More than MVR 35 billion has been spent on health services and medical treatment over the past five years, according to a performance audit of the Aasandha health insurance scheme released today by the Auditor General’s Office.
The audit report said the state spent MVR 35.8 billion on health services between 2019 and 2024, including expenditure under Aasandha and spending outside the scheme. This represents an average annual health expenditure of MVR 5.9 billion. During this period, Aasandha emerged as the second-largest component of the state budget after hospitals, with MVR 16 billion spent under the scheme alone.
The Auditor General’s Office noted that while the number of people using Aasandha services increased by seven percent over the five years, spending under the scheme rose by 32 percent, indicating rapidly rising costs. Medicines were identified as the largest cost driver, with Aasandha spending an average of MVR 924.8 million annually on drugs, a figure that continues to increase by about seven percent each year.
Private healthcare spending also contributed to higher costs, totalling MVR 3.1 billion over five years. During this time, 83 clinics and two hospitals were brought under Aasandha, with MVR 779.8 million paid to clinics. Although clinic-related spending remains relatively low, it is growing at an annual rate of 18 percent.
The audit highlighted overseas medical treatment as another major expense. Visiting doctors are allowed to refer patients abroad, contributing to higher foreign medical costs. Spending on overseas treatment reached MVR 1.6 billion between 2019 and 2024, despite the availability of specialists in the Maldives for many commonly referred conditions. The report also noted that agreements with foreign hospitals aimed at developing local medical specialties have not been implemented.

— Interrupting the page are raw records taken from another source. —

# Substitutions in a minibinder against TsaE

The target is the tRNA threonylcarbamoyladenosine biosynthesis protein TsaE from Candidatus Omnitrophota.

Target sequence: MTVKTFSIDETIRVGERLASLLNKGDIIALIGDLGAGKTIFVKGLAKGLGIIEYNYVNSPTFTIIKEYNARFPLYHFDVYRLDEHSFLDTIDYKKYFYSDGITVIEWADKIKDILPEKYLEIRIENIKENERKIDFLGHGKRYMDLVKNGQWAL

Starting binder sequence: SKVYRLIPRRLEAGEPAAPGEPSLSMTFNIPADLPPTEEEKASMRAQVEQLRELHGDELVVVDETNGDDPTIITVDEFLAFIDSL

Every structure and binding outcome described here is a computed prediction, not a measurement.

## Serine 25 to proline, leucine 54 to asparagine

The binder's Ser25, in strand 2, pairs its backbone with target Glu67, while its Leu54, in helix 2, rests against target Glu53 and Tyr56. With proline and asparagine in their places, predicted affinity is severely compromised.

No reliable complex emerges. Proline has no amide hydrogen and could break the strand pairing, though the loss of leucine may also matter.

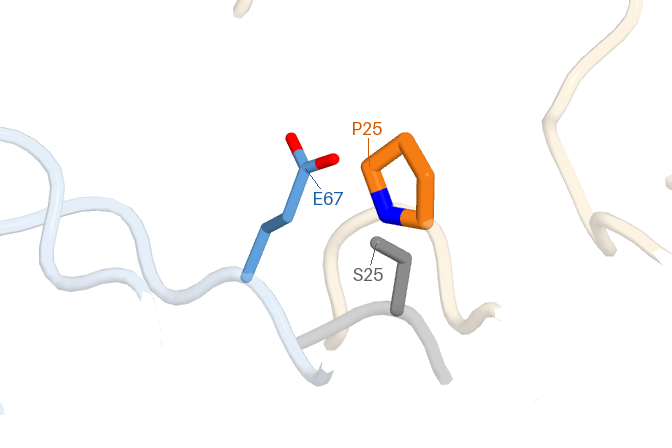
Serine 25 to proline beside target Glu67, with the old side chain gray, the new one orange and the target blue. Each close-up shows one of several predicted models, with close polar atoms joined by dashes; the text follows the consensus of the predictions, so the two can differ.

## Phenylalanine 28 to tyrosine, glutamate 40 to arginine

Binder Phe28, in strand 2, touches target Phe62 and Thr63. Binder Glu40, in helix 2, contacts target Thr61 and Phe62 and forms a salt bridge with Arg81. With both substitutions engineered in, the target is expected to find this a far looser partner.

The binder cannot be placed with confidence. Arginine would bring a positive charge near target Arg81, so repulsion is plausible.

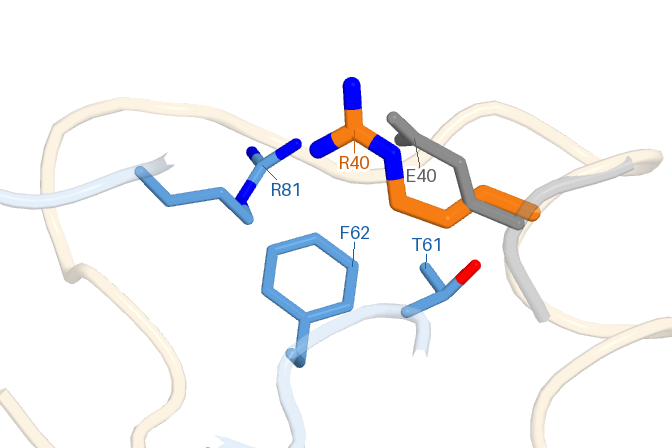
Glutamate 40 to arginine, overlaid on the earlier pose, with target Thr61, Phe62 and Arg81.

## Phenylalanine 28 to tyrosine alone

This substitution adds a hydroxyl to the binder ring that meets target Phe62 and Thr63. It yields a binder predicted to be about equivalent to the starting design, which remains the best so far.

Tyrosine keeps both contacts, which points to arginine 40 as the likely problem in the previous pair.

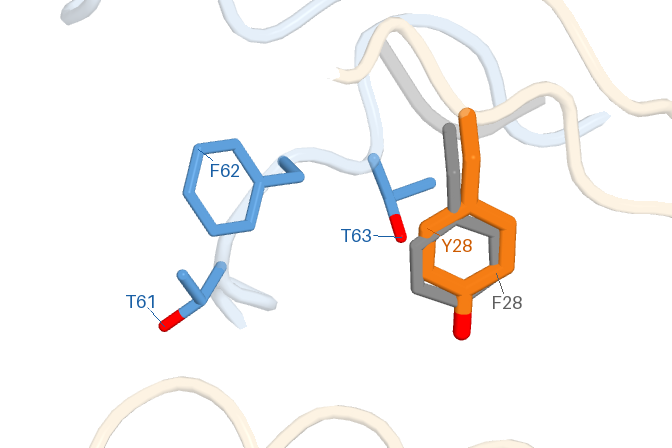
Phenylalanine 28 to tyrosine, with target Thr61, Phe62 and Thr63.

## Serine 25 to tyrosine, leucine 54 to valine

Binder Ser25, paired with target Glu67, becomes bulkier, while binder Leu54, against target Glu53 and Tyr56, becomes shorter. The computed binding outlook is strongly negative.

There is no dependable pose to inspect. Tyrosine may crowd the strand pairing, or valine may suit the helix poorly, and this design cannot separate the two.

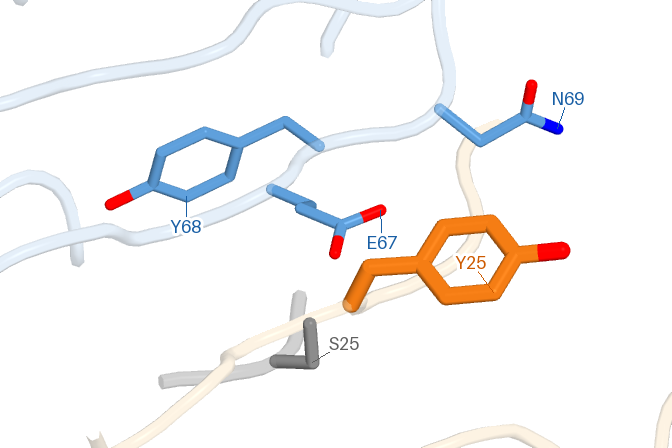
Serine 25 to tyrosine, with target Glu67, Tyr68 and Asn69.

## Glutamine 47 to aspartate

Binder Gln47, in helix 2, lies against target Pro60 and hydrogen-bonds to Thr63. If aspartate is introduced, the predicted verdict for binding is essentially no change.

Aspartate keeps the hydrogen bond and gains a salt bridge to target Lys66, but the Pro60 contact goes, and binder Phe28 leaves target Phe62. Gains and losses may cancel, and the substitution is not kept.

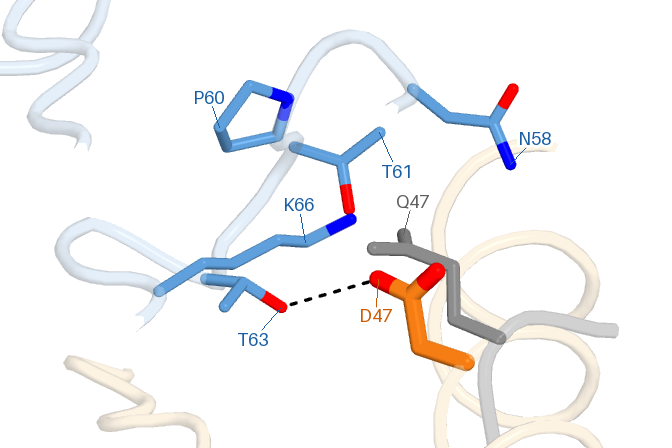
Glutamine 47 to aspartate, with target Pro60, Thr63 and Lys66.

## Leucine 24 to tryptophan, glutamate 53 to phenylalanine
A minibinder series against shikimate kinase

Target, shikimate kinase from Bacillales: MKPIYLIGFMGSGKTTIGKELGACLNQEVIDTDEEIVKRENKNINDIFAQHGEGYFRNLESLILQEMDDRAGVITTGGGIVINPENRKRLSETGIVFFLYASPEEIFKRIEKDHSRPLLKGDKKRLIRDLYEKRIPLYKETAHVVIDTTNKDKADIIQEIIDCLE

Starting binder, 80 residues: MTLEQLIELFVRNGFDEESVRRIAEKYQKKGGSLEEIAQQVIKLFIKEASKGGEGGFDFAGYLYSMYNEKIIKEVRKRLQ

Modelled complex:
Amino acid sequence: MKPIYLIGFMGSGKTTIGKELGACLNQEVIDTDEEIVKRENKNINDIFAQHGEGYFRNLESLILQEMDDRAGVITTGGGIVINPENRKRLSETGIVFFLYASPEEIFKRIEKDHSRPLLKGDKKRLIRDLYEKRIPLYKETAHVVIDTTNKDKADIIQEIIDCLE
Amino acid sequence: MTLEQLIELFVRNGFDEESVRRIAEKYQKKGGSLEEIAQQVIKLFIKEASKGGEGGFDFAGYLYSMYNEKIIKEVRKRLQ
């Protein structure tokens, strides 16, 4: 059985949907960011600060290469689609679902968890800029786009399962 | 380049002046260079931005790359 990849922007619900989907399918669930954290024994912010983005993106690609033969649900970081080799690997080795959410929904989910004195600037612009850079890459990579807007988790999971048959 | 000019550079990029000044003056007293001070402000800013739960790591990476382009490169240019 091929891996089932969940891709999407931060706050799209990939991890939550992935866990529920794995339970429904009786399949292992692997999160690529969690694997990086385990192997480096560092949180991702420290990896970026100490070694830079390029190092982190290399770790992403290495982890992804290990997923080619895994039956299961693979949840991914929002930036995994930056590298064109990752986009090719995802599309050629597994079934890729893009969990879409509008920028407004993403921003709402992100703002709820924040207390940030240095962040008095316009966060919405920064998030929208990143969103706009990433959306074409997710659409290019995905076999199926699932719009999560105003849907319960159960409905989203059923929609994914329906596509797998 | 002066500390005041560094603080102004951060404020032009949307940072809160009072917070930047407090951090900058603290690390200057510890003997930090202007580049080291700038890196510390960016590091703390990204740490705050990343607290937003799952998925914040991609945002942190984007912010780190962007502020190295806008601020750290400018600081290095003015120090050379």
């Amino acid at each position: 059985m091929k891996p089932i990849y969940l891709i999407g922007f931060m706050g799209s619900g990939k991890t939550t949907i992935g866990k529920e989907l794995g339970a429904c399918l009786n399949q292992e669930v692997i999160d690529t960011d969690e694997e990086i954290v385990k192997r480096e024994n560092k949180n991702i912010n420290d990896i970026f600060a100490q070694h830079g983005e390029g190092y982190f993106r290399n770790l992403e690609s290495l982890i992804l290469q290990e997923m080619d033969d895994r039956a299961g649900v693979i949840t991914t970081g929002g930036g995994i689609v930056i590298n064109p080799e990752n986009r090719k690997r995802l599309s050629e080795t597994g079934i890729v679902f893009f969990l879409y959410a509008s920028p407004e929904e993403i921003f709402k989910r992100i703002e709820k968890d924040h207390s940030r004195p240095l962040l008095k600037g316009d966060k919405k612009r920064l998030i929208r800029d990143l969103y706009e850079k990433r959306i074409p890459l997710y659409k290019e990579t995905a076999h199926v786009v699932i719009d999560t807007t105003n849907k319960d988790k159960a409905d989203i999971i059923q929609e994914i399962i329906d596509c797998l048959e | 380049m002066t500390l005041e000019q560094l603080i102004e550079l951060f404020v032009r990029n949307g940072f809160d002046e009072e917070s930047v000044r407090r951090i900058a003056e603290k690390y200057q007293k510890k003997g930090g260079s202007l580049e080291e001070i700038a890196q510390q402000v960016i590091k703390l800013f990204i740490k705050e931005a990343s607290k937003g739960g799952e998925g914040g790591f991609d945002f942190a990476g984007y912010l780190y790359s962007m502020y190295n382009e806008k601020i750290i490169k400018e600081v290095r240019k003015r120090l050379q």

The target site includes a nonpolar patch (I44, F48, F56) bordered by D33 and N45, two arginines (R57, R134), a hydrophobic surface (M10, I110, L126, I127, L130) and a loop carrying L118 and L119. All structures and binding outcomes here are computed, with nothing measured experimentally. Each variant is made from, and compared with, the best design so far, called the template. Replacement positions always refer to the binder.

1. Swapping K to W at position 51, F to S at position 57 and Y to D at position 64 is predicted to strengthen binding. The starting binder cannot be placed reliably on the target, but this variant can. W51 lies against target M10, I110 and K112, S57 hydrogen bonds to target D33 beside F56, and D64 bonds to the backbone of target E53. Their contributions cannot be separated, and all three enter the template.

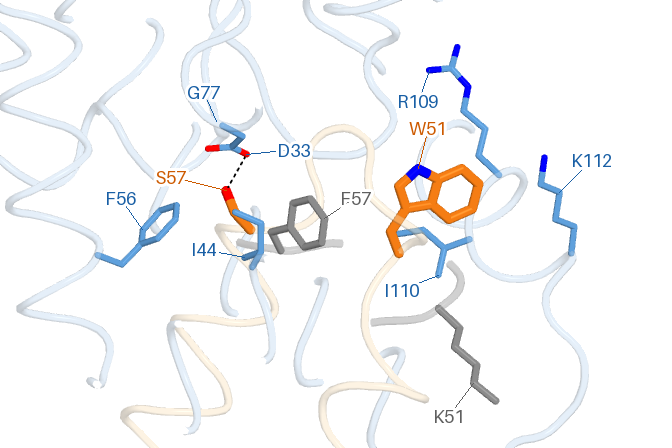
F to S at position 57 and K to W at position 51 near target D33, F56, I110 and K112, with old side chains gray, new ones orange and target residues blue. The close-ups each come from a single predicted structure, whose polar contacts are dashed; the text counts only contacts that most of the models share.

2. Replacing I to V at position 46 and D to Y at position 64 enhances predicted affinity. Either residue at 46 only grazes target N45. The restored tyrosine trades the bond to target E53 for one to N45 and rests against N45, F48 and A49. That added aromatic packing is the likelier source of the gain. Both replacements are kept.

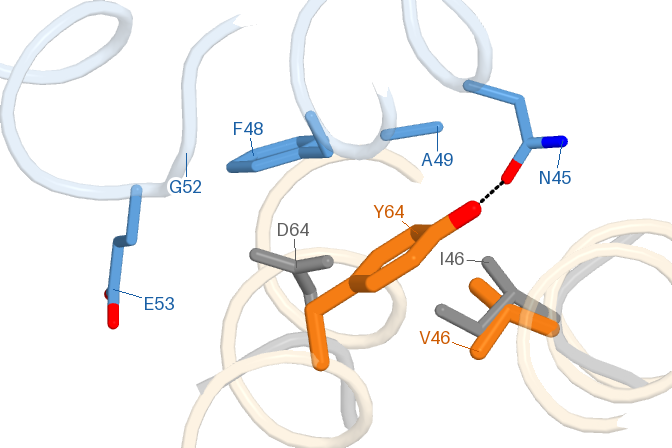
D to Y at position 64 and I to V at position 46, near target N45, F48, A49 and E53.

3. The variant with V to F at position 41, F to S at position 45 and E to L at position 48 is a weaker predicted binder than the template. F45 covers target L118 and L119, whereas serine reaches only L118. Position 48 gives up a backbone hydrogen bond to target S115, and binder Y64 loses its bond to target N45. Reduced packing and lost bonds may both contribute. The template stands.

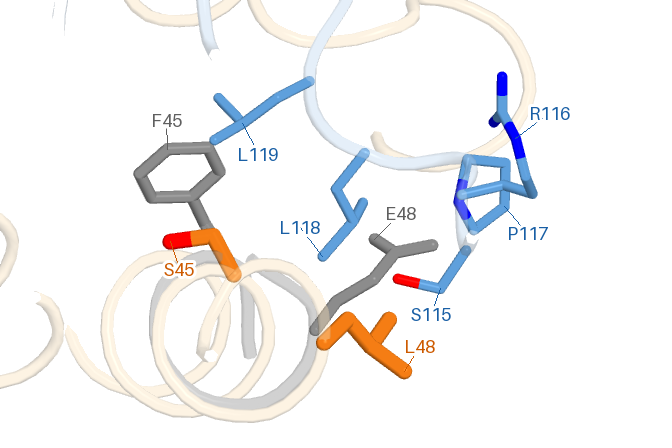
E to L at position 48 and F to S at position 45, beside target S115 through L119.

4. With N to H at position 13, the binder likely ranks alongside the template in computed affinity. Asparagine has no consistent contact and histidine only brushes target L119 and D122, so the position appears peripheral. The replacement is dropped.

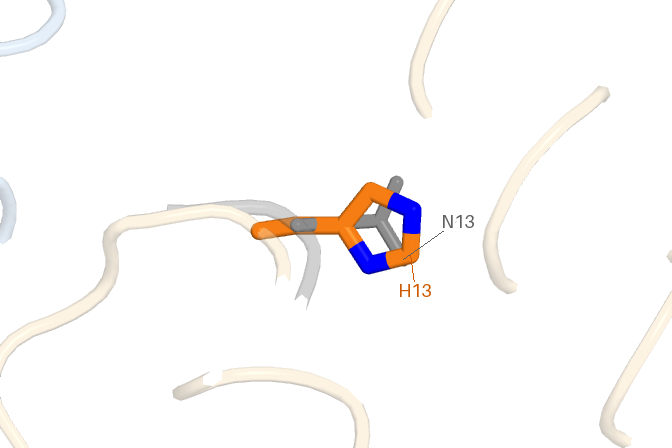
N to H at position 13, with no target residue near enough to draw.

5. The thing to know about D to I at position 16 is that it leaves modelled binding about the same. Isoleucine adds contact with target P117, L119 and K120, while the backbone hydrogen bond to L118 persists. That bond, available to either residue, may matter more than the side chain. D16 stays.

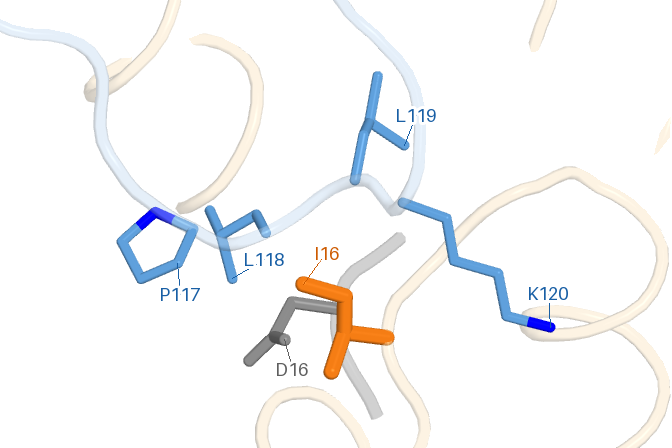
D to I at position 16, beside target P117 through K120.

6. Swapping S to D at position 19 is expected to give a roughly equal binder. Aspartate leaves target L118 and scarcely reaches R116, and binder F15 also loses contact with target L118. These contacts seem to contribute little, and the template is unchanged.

Aasandha expenditure is projected to reach MVR 4 billion by 2027, marking a 62 percent increase compared to 2019. The audit concluded that Aasandha is not being operated in line with the law, noting that if a premium-based insurance model had been implemented as required, expenditure in 2023 alone could have been reduced by MVR 1.6 billion.
To address rising costs, the Auditor General’s Office recommended introducing a maximum retail price system for medicines, implementing co-payments for overseas treatment, shifting to targeted subsidies for those most in need, and conducting research into diseases commonly treated abroad to strengthen preventive healthcare measures.